We’ve heard every sorry excuse in the book from the big banks as to why they’re still financing coal, oil and gas. But here at Bank On Our Future we love nothing more than proving it’s just a load of hot air.
Here are some of the main arguments banks used and the arguments for why they don’t stack up.
1) “If we don’t fund coal, oil, gas someone else will just do it”
Banks should be focused on their own responsibility to reduce their financed emissions, not that of their competitors.
You will be held accountable for your actions and held to the warm words you publish about your commitment to tackling climate change.
At this point, a lot of financial institutions have, to some extent, committed to stopping financing coal. For banks to be the lenders of last resort for bad assets just amplifies the risk.
2) “We prefer to engage with our clients on their transition”
Supporting companies that are developing new fossil fuel projects that science has proven to be inconsistent with global climate targets is clearly not supporting a transition.
An important point of influence is at the time of transaction when banks can say yes or no to a deal; they can have more influence than shareholders do.

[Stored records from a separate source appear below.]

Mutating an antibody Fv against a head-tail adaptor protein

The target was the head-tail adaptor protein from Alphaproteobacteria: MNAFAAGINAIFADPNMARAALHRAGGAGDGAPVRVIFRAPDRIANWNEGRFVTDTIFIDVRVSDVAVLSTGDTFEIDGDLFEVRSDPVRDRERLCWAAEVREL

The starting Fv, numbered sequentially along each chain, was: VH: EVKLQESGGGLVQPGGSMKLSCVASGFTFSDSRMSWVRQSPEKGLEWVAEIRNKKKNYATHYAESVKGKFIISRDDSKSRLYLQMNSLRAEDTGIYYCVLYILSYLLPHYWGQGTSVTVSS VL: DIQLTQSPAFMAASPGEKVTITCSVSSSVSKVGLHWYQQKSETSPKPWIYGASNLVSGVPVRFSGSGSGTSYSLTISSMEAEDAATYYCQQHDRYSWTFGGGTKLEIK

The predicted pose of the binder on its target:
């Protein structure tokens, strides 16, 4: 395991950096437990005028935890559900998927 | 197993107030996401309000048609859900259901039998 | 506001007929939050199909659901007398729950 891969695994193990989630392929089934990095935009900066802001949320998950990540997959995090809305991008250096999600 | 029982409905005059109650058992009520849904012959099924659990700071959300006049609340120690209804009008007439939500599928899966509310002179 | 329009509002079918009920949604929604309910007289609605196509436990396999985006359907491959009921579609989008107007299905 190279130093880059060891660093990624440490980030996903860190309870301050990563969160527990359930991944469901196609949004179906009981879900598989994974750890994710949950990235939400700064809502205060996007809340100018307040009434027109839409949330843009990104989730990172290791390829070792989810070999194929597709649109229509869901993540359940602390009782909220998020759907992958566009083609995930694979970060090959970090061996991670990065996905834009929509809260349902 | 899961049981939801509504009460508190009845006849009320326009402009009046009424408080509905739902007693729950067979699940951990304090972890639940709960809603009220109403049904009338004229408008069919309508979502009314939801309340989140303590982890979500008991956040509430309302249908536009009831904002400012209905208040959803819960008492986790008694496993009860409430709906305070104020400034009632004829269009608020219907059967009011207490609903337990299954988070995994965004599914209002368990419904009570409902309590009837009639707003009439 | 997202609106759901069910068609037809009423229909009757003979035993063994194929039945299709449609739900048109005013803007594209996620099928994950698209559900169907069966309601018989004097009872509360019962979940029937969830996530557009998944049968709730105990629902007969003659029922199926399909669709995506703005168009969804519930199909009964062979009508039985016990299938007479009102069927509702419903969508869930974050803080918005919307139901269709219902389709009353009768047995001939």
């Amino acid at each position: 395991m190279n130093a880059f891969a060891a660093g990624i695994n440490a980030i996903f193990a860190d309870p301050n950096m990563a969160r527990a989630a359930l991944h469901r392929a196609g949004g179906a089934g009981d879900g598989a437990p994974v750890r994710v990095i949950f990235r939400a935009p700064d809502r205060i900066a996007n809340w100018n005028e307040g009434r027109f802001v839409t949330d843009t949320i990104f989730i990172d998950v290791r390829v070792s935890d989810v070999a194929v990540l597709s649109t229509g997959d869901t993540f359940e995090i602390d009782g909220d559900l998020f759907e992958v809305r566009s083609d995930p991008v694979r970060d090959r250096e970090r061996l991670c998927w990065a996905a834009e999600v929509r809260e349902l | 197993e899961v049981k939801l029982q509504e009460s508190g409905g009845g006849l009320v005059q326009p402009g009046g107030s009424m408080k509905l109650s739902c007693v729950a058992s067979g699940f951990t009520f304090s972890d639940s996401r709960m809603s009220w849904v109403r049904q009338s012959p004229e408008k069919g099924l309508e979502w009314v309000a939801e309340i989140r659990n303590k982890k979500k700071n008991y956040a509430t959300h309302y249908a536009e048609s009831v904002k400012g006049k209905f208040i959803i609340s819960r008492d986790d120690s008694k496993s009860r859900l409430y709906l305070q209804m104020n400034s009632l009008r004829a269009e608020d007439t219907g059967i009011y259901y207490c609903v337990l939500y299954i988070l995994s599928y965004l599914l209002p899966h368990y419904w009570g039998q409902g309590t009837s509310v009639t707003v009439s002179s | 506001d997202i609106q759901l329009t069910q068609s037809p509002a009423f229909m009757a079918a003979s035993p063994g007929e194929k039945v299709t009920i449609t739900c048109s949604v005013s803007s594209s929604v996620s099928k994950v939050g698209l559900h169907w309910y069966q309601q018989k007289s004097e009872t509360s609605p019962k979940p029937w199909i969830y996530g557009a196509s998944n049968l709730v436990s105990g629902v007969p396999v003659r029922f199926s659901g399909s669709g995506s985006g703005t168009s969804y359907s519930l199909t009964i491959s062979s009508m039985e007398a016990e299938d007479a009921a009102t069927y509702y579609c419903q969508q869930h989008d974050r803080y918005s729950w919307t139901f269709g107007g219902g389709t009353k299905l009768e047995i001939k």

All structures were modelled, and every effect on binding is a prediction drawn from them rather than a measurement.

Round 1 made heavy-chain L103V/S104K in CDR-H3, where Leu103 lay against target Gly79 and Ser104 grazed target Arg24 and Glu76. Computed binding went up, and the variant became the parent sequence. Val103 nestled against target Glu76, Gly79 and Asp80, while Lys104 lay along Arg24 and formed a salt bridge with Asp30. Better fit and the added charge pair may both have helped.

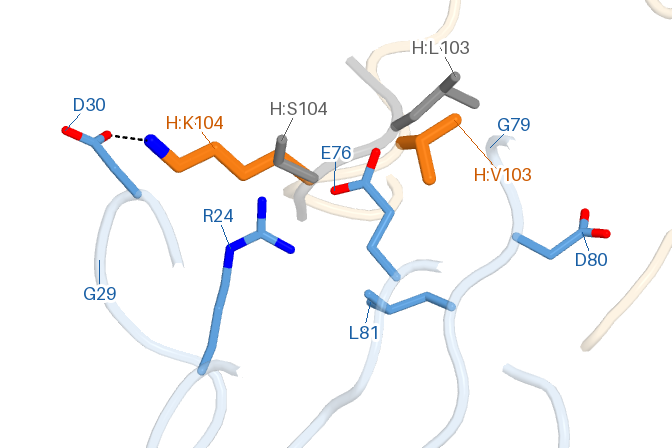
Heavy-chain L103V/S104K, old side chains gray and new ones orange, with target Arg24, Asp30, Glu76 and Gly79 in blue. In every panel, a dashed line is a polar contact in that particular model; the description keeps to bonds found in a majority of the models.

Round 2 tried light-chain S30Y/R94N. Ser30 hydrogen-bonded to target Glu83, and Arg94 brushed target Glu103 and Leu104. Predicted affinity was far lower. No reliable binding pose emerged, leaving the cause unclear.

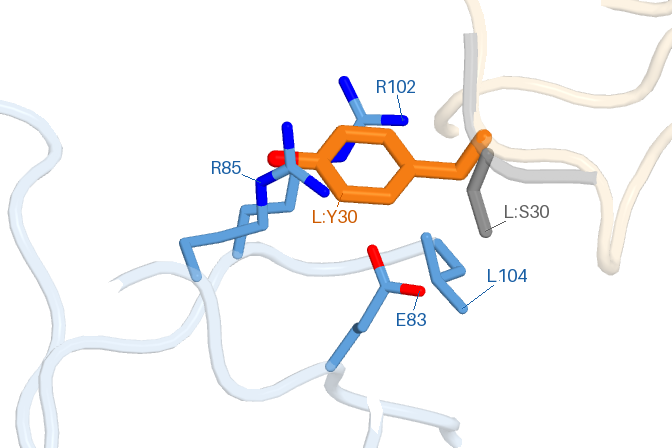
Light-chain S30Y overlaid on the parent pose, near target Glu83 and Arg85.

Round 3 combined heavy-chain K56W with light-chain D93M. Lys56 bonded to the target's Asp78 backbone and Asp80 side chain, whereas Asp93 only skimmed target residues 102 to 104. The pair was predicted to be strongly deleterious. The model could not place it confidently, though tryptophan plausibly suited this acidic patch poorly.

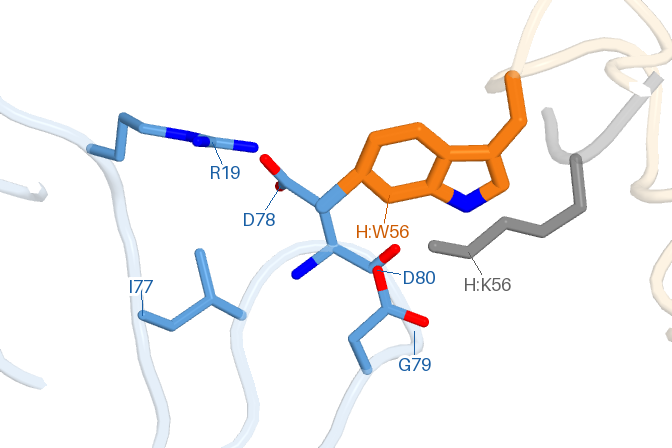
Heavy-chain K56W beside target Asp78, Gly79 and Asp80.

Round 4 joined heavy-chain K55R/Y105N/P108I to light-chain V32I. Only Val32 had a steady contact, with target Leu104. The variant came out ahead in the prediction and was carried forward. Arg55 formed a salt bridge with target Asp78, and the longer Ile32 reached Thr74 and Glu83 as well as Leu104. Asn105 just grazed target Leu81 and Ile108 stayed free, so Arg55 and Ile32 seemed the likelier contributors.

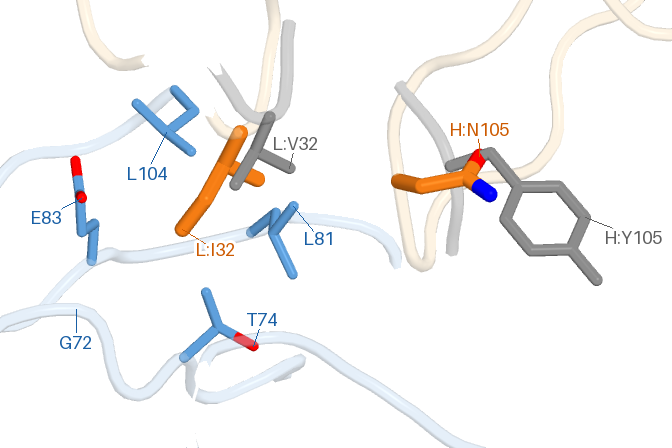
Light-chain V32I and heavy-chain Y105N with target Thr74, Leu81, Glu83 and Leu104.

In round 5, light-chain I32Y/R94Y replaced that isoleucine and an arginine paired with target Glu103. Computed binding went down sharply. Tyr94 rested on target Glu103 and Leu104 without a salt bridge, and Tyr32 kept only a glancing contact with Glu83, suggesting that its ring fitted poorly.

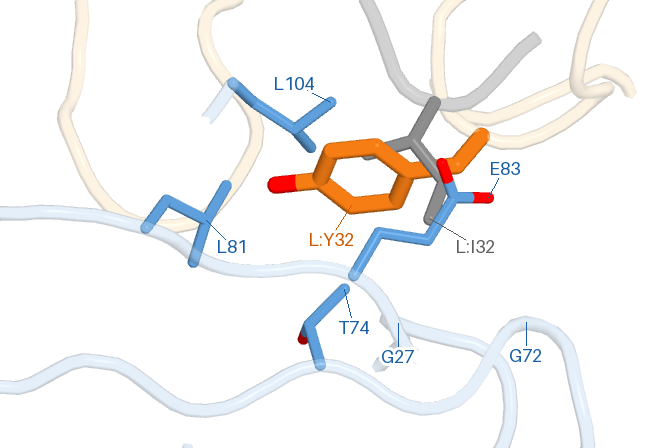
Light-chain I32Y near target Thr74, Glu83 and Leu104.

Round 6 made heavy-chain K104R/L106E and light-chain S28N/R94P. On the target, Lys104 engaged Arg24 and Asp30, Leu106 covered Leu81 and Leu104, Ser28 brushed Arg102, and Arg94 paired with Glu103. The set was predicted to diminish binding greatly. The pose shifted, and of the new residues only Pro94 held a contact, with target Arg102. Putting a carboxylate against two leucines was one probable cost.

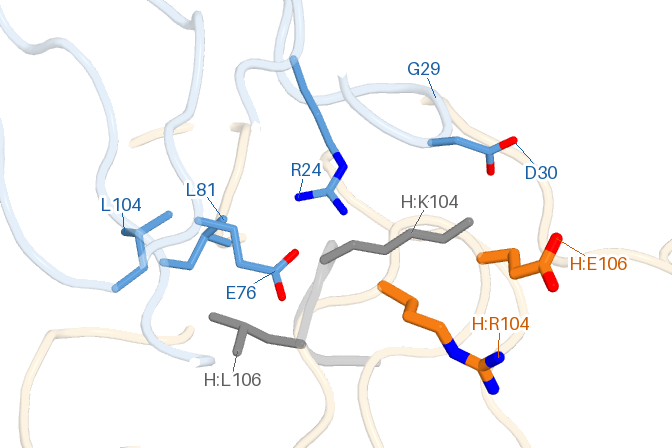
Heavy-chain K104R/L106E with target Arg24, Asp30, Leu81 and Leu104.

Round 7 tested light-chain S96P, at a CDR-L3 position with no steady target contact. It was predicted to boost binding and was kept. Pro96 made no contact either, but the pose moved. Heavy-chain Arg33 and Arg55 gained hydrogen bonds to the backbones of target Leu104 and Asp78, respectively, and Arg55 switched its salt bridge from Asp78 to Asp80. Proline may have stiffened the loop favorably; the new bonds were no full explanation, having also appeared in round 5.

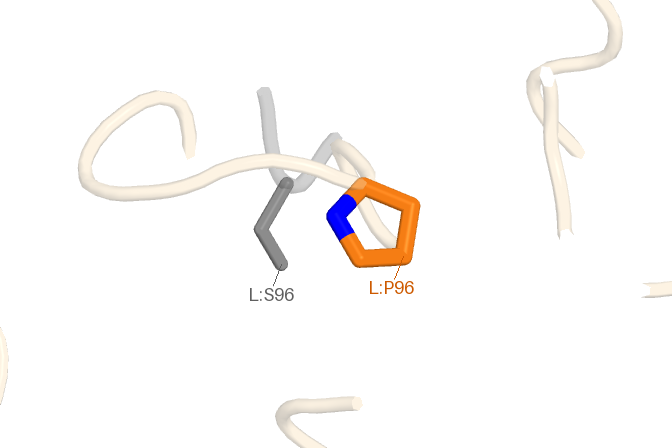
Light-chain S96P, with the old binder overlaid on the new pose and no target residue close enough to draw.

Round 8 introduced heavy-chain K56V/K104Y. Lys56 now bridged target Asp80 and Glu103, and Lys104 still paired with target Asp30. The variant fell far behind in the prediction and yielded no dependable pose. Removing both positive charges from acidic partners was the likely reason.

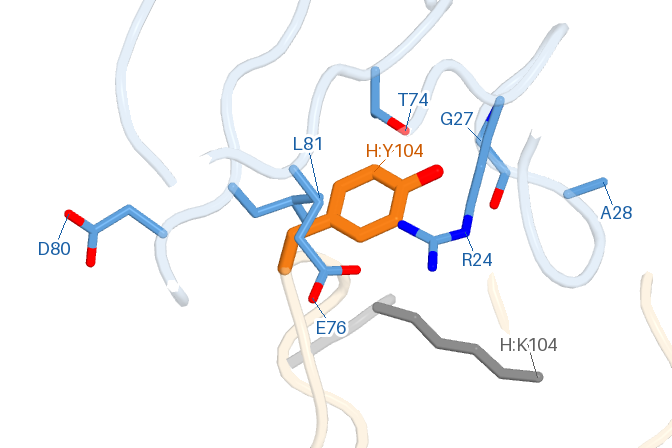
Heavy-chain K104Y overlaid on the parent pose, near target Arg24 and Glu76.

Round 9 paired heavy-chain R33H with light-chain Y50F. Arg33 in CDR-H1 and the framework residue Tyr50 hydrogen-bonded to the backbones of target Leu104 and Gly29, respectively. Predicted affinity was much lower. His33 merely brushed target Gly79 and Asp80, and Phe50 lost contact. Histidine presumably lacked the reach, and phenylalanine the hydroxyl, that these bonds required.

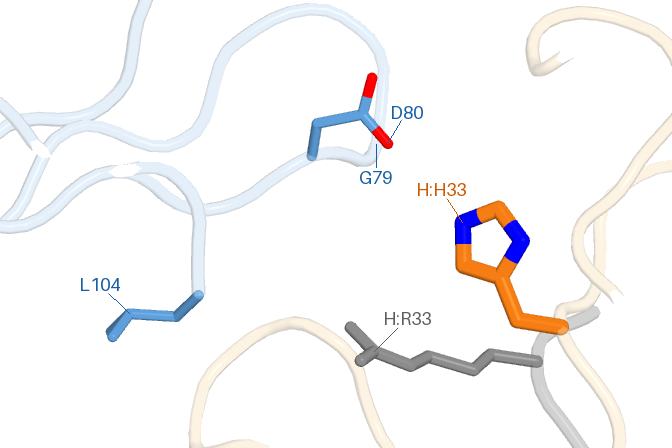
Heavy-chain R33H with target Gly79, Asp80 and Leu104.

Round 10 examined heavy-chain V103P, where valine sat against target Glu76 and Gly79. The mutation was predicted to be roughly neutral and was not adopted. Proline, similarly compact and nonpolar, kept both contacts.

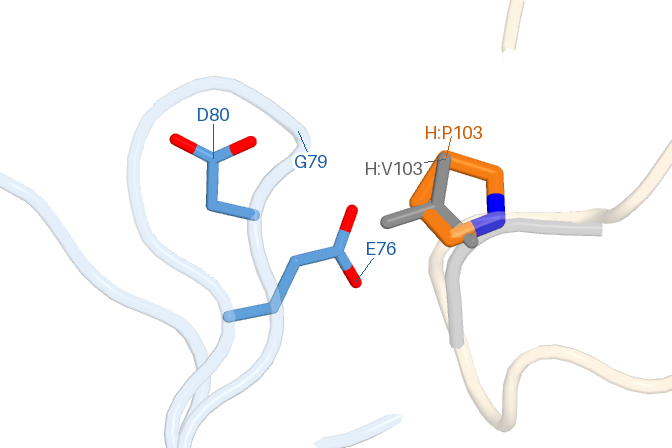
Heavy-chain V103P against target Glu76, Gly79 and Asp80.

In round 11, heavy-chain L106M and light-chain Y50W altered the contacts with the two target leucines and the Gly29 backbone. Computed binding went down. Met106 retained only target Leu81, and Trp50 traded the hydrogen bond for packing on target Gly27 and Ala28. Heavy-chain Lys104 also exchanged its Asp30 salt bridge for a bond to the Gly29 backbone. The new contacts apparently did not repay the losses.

You’ve had plenty of time to engage. If you continue “engaging” after so many years without results, you’re just using engagement as an excuse.
3) “Developing countries depend on cheaper energy for their development”
Renewable technologies can better serve the energy needs of low-income regions and are becoming more competitive than coal in many regions of the world. See here
Coal power is not a prerequisite for economic development and has received too much credit historically for poverty reduction. See here.
The expansion of coal infrastructure anywhere in the world is incompatible with the Paris goals and a failure to meet the goals will disproportionately affect low-income countries.
4) “Banks are not responsible for the emissions of the companies they finance”
This argument is out-dated. Even banks themselves are starting to address their emissions associated with clients, through targets to reduce these over time.
Mainstream investors are also calling for banks to take responsibility and reduce their financed emissions.
5) “If we eliminate fossil fuel supply, the US will have to import more, reducing supply would increase prices and hurt the most vulnerable”
The US already imports around 9 million barrels a day. The only way to increase energy security is to get off oil, not to produce more.
No one is proposing “eliminating” supply overnight. It’s already going to take two to three decades to transition off the fossil fuels already in production. We have to start now by stopping expansion.
Solar energy will provide cheap, reliable energy to the poorest around the world, without the boom and bust nature of fossil fuels that have plagued the last century.